Unfinished Sure-P projects
Prelude to the protest over fuel subsidy removal in January 2012, Abuja had made a strong argument that the savings made from subsidy would be invested in public infrastructure.
It listed hundreds of projects countrywide to channel the funds, after setting up a subsidy re-investment committee. Those projects have not benefitted.
PPP projects
The government has realised that it cannot fund infrastructure alone, having caught the Public-Private-Partnership (PPP) bug. Part of the recovered money should be invested in strategic PPP projects to fast-track their completion by the 2017 deadline given by Jonathan.
Ibaka deep sea port
This project, which links wide body water in Akwa Ibom State to the Atlantic Ocean maritime route, is a vital asset conceived since colonial times.
People wonder why successive authorities responsible for developing the maritime sector have not seen the Ibaka deep sea port as a priority.
Judgement debts
Justice does not end with pronouncement of judgment by jurists. Justice is fulfilled when the aggrieved party is fully compensated or assuaged. The government owes a lot of judgment debts to groups and individuals, among them the residents of Odi in Bayelsa State.
The people of Odi suffered genocide in 2001 when the Obasanjo administration unleashed a battalion of soldiers to quell protests against ecological degradation of the place where Nigeria’s first train of crude oil export was made in 1956.
Scores of people were killed and thousands displaced.
Survivors obtained a court judgment which ordered Abuja to pay damages to Odi community. The debt is yet to be paid.
Same applies to the people of Ogoni in Rivers State who obtained a judgment from the United Nations Environmental Protection (UNEP) court.
A civil rights activist, Daniel Ebikeme, advised Abuja to “direct all recovered loots to offset the debt the government of Nigeria, past and present, owe the Niger Delta for the years of wicked degradation of the environment in spite of our generosity to this country.”
Oguta lake
The Oguta lake port project has been on the drawing board since the Second Republic. Politics of attrition has marred it.

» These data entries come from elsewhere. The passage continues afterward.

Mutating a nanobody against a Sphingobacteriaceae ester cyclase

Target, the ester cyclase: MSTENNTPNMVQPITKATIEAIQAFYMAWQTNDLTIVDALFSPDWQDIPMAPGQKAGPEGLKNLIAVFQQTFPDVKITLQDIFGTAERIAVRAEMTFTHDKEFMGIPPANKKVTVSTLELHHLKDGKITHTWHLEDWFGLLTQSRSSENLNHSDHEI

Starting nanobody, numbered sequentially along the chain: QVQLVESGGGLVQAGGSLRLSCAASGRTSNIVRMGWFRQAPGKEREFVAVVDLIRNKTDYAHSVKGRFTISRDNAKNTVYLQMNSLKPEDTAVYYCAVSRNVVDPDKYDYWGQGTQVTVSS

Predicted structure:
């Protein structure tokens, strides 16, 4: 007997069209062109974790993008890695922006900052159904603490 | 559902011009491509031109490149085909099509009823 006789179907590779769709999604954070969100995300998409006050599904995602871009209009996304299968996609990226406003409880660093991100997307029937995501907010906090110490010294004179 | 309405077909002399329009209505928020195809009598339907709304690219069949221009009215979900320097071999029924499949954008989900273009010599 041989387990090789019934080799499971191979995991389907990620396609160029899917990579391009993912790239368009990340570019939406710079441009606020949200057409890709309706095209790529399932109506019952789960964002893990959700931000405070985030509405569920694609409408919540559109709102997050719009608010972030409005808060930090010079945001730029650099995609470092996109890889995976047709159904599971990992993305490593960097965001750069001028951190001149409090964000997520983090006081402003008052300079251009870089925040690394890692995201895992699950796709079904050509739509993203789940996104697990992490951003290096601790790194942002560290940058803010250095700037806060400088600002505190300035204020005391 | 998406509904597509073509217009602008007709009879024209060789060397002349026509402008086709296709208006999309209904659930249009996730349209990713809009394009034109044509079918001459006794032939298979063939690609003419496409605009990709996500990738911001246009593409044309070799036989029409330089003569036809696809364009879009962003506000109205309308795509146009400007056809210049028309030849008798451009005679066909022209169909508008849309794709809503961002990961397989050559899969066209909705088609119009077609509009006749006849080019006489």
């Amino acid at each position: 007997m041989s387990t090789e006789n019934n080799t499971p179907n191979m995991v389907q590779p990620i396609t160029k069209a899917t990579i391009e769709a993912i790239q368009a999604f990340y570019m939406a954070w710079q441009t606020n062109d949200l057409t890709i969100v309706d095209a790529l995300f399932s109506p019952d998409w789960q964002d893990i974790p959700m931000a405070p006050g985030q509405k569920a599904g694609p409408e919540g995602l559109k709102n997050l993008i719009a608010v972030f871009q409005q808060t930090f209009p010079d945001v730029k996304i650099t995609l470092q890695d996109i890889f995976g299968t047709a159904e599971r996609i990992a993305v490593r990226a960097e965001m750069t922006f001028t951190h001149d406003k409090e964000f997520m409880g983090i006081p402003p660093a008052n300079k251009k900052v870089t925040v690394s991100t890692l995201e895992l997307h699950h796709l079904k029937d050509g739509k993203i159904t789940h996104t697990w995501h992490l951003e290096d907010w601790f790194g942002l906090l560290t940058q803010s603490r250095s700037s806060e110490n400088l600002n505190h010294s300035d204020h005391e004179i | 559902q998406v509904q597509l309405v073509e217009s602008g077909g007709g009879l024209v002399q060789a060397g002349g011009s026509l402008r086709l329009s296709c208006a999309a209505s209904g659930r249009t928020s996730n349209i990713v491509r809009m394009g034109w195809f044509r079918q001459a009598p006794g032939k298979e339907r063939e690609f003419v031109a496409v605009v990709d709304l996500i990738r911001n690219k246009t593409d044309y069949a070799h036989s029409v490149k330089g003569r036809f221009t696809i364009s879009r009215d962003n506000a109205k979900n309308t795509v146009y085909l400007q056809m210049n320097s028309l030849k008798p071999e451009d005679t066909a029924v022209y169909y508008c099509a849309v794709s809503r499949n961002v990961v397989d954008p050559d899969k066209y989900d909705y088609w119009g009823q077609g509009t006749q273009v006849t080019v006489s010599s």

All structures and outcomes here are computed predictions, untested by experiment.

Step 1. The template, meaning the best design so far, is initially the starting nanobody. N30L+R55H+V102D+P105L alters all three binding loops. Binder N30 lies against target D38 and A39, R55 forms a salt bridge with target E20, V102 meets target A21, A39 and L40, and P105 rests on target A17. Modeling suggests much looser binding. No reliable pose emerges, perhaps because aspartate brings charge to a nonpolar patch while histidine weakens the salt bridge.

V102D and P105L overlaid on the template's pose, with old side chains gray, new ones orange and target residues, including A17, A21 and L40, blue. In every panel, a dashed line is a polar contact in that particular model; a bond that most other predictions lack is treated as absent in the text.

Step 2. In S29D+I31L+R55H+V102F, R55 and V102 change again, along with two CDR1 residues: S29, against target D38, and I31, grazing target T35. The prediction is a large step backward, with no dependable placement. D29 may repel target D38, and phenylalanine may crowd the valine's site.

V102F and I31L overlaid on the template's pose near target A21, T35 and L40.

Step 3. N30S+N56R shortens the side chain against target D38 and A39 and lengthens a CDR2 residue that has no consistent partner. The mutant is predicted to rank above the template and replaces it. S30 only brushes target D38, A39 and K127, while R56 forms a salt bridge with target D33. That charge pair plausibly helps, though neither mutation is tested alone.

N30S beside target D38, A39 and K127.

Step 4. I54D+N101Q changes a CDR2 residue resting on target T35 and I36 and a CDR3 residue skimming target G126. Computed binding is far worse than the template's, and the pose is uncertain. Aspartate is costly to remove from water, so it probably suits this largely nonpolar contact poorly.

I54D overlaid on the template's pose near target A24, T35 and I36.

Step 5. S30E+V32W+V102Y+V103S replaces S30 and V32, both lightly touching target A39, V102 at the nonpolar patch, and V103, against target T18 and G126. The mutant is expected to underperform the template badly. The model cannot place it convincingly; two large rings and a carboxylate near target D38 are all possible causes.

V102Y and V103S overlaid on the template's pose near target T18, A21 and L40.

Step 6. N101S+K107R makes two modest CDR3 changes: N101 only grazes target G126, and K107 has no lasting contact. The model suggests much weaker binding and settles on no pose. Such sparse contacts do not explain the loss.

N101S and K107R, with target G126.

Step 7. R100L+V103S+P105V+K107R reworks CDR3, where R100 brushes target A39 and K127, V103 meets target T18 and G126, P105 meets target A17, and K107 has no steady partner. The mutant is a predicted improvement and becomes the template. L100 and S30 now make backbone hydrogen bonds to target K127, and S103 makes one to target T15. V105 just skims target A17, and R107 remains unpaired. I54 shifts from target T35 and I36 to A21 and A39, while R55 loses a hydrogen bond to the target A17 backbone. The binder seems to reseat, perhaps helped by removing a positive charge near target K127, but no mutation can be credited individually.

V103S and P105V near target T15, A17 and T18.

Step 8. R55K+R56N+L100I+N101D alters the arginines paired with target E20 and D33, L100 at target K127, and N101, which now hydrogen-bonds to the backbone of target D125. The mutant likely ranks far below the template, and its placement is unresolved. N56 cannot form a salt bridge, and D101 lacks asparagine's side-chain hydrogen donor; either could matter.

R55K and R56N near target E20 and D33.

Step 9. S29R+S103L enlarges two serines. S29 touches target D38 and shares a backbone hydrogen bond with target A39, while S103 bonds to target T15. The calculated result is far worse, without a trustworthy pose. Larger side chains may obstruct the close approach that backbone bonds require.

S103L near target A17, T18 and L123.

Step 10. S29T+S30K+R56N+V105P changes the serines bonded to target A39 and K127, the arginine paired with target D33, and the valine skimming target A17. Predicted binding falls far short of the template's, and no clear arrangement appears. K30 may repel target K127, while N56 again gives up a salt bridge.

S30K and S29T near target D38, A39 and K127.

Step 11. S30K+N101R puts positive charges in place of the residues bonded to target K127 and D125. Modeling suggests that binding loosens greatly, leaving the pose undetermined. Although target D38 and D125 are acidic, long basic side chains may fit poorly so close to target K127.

Just like Ibaka deep sea port, Oguta lake is about 100 nautical miles into the Atlantic maritime route. Yet the government is still stuck with Lagos ports with all the political and economic risks of concentrating maritime infrastructure in one place.
Oguta lake is among projects slated to benefit from the Sure-P programme inaugurated in 2012. It is waiting to be done.

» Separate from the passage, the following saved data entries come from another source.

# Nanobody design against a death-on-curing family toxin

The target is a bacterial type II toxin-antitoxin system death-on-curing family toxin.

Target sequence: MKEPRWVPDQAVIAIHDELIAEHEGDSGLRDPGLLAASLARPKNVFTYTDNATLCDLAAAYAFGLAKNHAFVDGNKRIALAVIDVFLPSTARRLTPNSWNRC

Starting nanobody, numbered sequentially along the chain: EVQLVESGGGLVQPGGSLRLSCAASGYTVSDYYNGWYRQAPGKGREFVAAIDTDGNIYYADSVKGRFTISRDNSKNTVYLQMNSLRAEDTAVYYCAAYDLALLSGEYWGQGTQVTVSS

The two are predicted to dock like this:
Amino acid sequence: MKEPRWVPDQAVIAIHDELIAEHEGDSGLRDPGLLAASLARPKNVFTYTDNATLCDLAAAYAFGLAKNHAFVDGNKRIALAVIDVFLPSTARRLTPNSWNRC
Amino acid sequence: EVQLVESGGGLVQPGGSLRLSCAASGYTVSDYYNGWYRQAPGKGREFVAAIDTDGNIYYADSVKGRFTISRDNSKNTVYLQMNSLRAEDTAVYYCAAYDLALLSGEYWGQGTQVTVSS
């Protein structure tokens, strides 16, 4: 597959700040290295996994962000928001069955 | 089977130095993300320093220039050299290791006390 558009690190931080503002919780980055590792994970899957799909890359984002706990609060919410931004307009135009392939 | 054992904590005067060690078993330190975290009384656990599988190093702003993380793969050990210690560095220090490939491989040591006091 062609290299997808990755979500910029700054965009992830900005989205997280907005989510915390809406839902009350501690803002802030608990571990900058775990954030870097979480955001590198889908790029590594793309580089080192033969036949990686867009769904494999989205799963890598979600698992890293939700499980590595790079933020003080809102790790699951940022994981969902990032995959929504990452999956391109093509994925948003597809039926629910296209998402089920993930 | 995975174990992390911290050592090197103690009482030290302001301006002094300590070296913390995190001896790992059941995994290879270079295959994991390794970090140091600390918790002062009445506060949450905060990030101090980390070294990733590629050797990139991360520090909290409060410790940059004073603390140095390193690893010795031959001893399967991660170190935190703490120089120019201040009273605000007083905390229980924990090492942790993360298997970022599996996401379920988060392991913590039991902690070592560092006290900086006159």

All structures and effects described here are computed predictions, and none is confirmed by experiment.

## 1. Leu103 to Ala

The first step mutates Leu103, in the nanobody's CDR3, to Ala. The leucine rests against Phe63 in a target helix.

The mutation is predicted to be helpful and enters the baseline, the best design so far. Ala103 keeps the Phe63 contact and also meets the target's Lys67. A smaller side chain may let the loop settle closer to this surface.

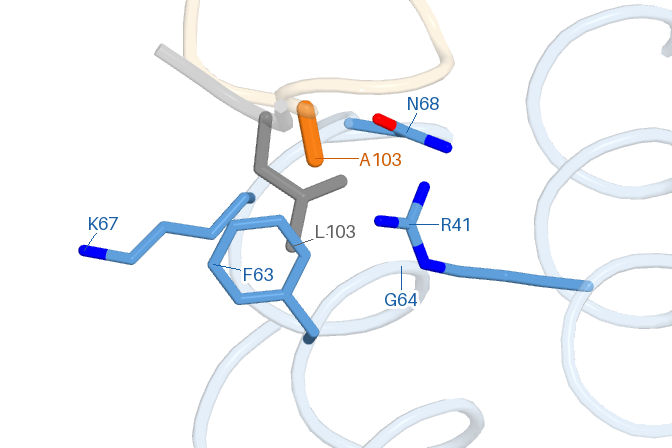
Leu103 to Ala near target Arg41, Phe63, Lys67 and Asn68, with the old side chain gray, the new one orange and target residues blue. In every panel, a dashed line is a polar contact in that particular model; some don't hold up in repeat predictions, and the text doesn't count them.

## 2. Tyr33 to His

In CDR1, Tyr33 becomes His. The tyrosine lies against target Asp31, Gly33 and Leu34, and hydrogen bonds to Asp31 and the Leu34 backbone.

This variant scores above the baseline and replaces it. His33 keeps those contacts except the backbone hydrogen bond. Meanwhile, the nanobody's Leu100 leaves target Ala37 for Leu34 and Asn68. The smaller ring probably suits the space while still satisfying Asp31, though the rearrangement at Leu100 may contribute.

Projects billed for completion in 2017
Abuja has inaugurated many projects to be commissioned in 2017 to create jobs, develop infrastructure, grow the economy and hedge inflation. The projects can be funded with recovered funds.
Areas where the funds should not be channelled include:
EFCC
There is no need to continue to pump public funds into the Economic and Financial Crimes Commission (EFCC), which is long on propaganda, press conferences, and court arraignments but short on conviction.
Security
The military needs a total overhaul, as it has not given a good account of the N2 trillion voted for security in the past two years.
About N968.127 billion is budgeted for defence this year, from which N130.7 billion was disbursed between January and April, according to Okonjo-Iweala.
Despite the huge budget, the military does not have a single spy plane to protect the most populous country in Africa.
Public wage bill
Nigeria’s public servants earn more than they deserve. And there is no account of how previous recovered funds have been utilised. So, if the government is looking for where to spend, it should be in infrastructure.
New contracts
The inter-ministerial committee should be composed of development experts and technocrats to avoid it serving the interest of groups and formulate white elephant projects.
An economist, Tony Nnakwe, said “any recovered fund should be directed into rehabilitating infrastructure. Abacha did nothing in terms of infrastructure, he was pre-occupied with pursuing democracy activists.”